藏了無數心思的眸光微閃,良久方才放下手中的繡帕,低頭漫不經心地勾畫着,指腹摩挲,密密麻麻地針線起伏着,惟妙惟肖地勾勒出兩株怒放的并蒂蓮,嘴角勾起恰到好處的弧度,開口道“既然如此,我們不妨試上一試,是狐狸總會露出尾巴的,更何況是初出茅廬的……小狐狸。”
瞧見平姨娘諱莫如深的神色,沈靈筠心裏有了底,迫不及待地追問道“姨娘可有什麽好法子?我一定要讓這隻狐狸精原形畢露!”

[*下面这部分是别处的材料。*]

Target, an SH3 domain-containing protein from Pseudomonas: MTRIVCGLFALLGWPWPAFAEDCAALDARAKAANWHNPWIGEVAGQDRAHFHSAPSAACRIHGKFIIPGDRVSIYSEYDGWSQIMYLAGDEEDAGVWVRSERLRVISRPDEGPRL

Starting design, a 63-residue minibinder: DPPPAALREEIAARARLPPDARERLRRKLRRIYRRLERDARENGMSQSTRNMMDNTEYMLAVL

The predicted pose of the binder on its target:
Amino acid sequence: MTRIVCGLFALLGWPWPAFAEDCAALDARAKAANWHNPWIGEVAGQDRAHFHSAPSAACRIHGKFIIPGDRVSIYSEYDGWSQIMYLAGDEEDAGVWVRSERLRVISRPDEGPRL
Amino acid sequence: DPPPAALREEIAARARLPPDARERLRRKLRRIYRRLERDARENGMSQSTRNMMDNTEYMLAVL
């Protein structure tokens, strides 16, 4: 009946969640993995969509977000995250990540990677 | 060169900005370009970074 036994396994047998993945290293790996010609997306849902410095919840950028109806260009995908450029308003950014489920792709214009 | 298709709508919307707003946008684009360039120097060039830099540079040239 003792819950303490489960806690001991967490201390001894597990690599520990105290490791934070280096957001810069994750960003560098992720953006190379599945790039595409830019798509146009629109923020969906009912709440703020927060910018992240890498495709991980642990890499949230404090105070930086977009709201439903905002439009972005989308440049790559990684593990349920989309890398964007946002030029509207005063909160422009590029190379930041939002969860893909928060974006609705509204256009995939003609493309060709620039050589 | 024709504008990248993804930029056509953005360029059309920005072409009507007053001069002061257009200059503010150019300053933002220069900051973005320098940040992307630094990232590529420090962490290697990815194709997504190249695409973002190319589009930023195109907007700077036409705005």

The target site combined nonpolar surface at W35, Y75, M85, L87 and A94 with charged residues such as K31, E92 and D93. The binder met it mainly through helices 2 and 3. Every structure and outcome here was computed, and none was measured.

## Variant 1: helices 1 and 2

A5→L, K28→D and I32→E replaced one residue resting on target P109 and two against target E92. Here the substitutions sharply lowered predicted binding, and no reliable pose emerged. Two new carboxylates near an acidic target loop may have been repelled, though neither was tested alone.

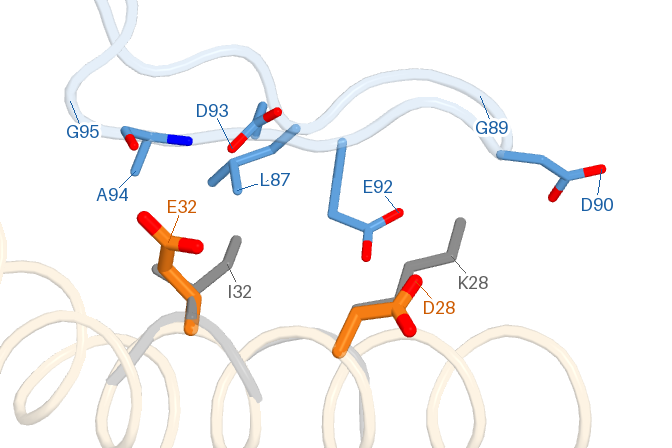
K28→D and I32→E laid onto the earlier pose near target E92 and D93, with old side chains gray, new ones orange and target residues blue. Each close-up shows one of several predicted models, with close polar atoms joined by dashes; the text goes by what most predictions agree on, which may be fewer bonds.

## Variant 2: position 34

這狐狸精,不知道是說沈靈煙狡猾,還是說沈靈煙狐媚,不知不覺間勾了她心心念念的林瑾玉……總之都是不讨好的,那廂的楚靈均冷不丁打了個哈欠,自言自語道“誰在想我?難不成是嬌滴滴的大美人?”想完又兀自搖頭,“說起大美人,還真是深藏不露啊,隻不知背後實力如何,能否護我周全?”這一想,就有點遠了,不過人無遠慮必有近憂。
嗯,當真是色迷心竅,渾然不知獵人又挖了個坑,正等着她往裏跳呢。
平姨娘附耳沈靈筠,低聲說了幾句,而後眼裏閃過幾抹精光。
沈靈筠面上卻是有幾分猶豫,半晌躊躇道“姨娘,這個法子……怕是對太太不敬。”雖說自己是正兒八經的沈府嫡女,但許氏也是正兒八經的當家主母,相安無事還好,一旦過了線,踩着雷區,自己到底是不好過的。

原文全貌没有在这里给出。